Homemade Crisp Crackers

Homemade Crisp Crackers
Prep Time
20 min
Cook Time
20 min
Yield
4 dozen
Ingredients
- 1-3/4 cups all-purpose flour
- 1/2 cup cornmeal
- 1/2 teaspoon baking soda
- 1/2 teaspoon sugar
- 1/2 teaspoon salt
- 1/2 teaspoon garlic powder
- 1/4 teaspoon Italian seasoning
- 1/2 cup cold butter, cubed
- 1-1/2 cups shredded Colby-Monterey Jack cheese
- 1/2 cup plus 2 tablespoons cold water
- 2 tablespoons cider vinegar
Directions
- In a large bowl, combine the first 7 ingredients; cut in butter until crumbly. Stir in cheese. Gradually add water and vinegar, tossing with a fork until dough forms a ball. Wrap securely in waxed paper and refrigerate for 1 hour or until firm.
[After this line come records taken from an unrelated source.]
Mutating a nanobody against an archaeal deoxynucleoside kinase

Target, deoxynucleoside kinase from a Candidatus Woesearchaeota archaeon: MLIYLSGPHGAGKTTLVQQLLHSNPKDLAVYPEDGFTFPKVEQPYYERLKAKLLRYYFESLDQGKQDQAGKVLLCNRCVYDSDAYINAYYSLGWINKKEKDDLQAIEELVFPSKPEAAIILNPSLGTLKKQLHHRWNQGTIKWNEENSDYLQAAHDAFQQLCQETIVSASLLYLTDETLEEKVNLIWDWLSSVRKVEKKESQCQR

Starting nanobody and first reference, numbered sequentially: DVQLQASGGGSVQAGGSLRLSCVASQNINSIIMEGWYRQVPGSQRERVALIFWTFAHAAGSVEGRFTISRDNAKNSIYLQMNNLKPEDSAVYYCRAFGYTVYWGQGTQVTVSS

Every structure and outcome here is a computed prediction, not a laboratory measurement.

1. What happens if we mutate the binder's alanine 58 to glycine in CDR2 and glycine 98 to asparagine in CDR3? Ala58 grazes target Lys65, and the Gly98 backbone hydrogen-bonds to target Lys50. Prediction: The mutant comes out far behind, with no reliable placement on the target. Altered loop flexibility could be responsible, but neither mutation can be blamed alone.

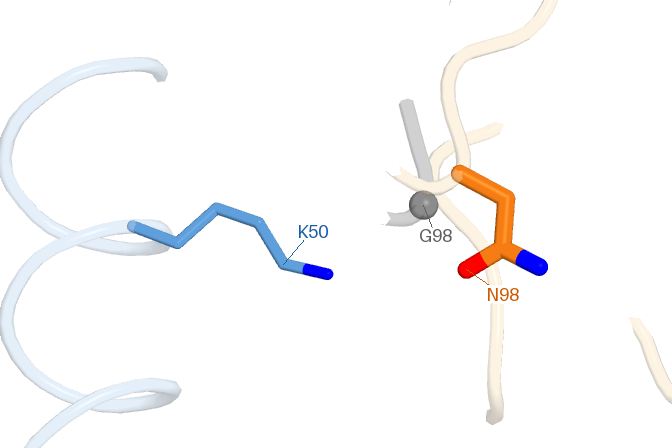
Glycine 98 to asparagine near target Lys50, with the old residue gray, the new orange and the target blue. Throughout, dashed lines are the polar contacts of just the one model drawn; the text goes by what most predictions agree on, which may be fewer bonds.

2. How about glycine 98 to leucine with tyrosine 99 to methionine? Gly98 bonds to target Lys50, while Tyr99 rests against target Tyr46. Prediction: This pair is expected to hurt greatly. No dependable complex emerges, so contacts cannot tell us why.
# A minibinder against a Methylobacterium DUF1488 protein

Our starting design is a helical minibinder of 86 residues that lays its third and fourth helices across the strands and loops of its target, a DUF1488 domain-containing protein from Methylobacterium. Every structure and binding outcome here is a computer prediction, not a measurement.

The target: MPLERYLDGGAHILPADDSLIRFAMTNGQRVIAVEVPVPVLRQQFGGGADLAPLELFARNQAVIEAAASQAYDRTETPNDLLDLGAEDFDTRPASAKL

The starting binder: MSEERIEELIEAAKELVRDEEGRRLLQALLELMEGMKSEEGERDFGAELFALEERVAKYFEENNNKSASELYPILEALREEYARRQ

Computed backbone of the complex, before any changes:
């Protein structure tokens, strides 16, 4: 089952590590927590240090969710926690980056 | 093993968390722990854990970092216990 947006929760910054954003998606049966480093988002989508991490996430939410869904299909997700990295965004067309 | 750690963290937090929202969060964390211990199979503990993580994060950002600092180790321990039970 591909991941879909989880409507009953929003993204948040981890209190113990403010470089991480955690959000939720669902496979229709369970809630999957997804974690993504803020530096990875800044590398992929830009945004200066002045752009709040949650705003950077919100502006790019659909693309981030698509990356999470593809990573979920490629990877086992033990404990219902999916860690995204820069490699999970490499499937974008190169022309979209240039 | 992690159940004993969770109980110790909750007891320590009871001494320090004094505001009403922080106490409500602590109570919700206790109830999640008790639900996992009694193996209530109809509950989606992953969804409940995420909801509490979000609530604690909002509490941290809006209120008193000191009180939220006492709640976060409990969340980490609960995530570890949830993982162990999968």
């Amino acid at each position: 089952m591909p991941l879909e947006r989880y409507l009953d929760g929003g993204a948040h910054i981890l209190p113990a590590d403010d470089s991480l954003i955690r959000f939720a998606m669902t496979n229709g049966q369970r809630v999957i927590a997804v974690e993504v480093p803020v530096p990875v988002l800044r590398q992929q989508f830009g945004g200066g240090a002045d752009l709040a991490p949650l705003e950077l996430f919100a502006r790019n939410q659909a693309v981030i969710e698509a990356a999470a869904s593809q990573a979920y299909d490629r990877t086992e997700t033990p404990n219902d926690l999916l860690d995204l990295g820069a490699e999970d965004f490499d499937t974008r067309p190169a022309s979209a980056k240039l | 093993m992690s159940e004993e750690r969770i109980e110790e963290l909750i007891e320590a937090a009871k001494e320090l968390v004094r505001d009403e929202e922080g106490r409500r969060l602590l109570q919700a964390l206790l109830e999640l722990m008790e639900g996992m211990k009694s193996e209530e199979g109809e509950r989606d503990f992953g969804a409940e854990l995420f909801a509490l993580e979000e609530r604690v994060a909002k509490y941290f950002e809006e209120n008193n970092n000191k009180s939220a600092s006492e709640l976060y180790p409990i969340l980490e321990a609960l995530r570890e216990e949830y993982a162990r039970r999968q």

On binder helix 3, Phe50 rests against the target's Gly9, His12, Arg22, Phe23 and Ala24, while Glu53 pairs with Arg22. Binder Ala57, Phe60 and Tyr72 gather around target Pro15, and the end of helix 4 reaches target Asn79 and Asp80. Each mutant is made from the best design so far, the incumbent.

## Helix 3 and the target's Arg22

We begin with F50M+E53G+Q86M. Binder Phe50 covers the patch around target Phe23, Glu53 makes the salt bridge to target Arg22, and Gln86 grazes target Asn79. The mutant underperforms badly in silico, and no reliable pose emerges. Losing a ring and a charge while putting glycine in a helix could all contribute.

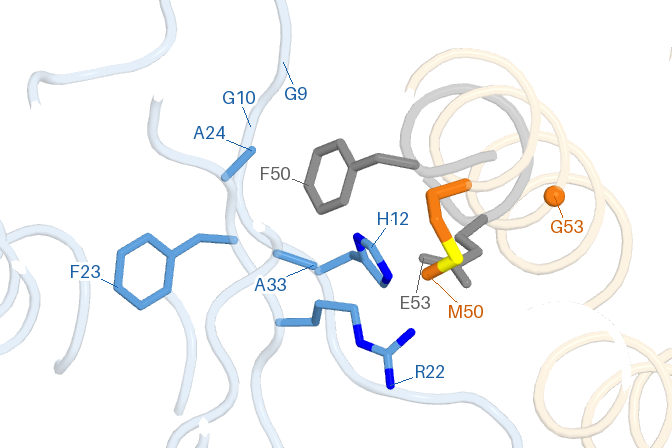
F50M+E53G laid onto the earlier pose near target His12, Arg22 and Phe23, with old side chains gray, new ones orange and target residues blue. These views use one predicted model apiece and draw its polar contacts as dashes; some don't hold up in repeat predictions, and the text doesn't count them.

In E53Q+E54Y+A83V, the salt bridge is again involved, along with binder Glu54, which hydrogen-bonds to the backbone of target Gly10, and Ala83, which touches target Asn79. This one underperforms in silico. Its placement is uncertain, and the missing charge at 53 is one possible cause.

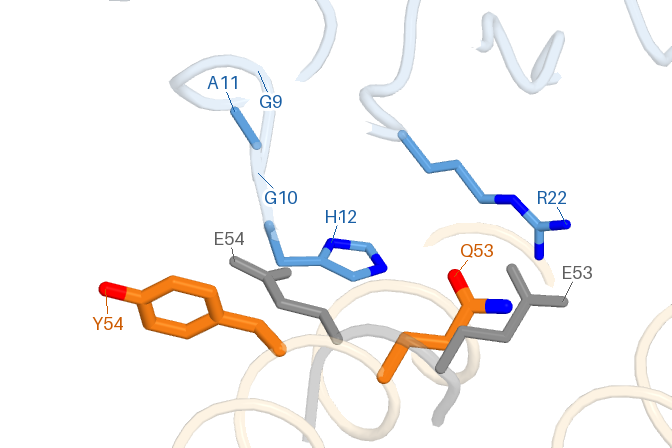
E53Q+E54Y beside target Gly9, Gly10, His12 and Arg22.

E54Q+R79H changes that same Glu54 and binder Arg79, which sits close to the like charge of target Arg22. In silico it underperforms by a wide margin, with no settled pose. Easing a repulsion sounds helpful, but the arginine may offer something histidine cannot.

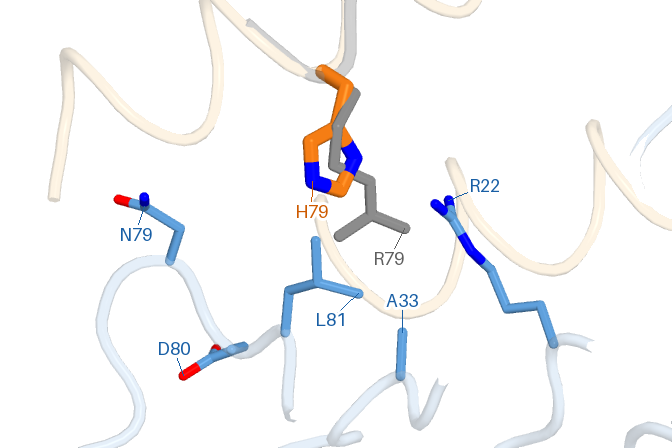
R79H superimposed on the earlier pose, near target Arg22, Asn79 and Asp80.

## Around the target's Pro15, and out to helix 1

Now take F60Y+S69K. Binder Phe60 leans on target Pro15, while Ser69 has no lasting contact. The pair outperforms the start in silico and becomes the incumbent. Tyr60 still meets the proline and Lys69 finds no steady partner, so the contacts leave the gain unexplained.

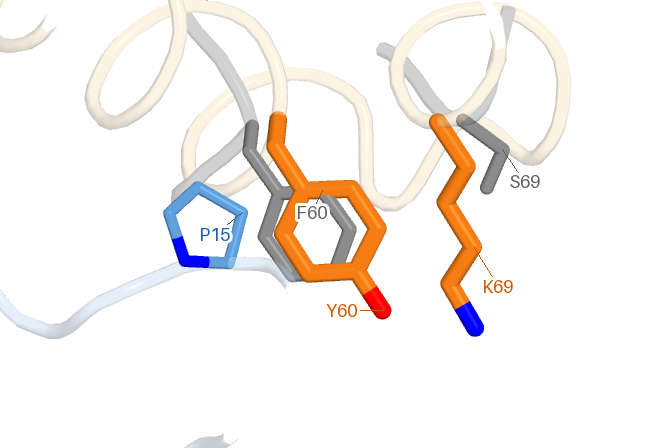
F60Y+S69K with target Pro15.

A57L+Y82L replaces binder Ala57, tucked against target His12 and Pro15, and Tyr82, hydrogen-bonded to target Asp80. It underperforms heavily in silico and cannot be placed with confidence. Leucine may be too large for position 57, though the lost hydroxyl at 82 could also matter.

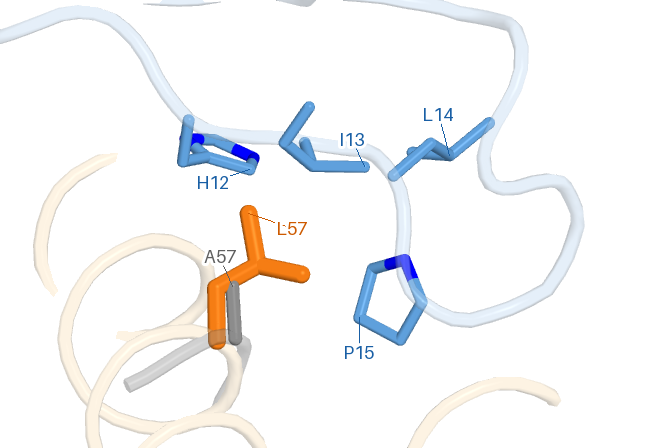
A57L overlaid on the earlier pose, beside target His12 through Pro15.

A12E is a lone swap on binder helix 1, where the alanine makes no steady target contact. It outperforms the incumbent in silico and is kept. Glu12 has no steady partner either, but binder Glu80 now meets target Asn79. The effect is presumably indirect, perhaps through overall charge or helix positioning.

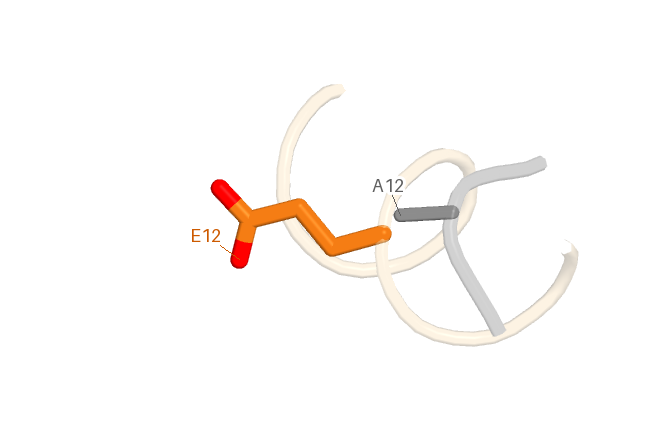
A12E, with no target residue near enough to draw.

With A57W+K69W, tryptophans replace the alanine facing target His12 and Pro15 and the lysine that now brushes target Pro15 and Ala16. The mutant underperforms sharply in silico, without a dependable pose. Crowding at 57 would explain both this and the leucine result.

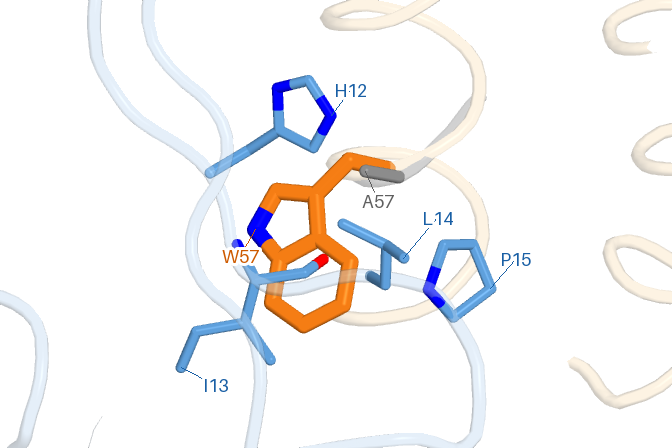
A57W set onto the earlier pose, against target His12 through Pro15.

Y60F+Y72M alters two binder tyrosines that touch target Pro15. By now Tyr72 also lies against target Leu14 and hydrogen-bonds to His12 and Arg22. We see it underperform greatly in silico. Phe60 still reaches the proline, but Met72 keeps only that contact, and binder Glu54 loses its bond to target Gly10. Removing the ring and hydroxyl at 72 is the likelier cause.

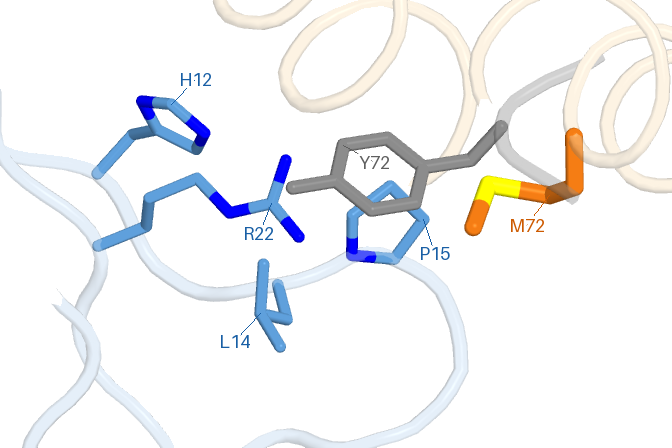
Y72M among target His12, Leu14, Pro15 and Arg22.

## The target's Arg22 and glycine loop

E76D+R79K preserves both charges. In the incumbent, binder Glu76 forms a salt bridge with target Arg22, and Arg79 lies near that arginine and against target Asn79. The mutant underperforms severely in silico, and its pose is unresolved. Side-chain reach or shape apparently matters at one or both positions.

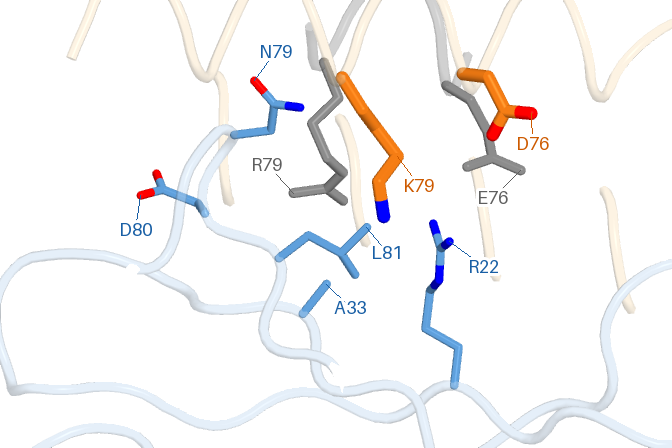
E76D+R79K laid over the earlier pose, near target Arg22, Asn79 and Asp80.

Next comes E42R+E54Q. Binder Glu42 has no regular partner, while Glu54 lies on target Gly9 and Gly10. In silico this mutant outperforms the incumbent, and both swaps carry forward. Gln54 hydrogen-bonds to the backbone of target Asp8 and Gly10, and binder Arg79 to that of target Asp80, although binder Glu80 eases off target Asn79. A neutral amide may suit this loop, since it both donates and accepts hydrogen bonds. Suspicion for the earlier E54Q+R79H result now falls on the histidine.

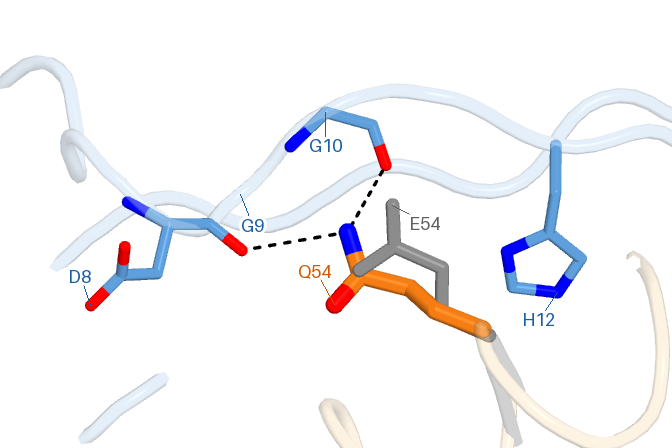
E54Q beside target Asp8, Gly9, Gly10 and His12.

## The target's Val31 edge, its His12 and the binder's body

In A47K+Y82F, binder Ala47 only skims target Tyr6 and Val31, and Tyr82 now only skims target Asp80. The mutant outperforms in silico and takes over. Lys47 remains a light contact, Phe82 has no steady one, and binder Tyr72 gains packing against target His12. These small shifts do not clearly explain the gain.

- Divide into 6 portions. On a lightly floured surface, roll each portion into an 8-in. circle. Cut into 8 wedges and place on greased baking sheets.
- Bake at 375° for 17-20 minutes or until edges are lightly browned. Cool on wire racks. Store in an airtight container.
Nutrition Facts
2 crackers: 103 calories, 6g fat (4g saturated fat), 16mg cholesterol, 145mg sodium, 10g carbohydrate (0 sugars, 0 fiber), 3g protein.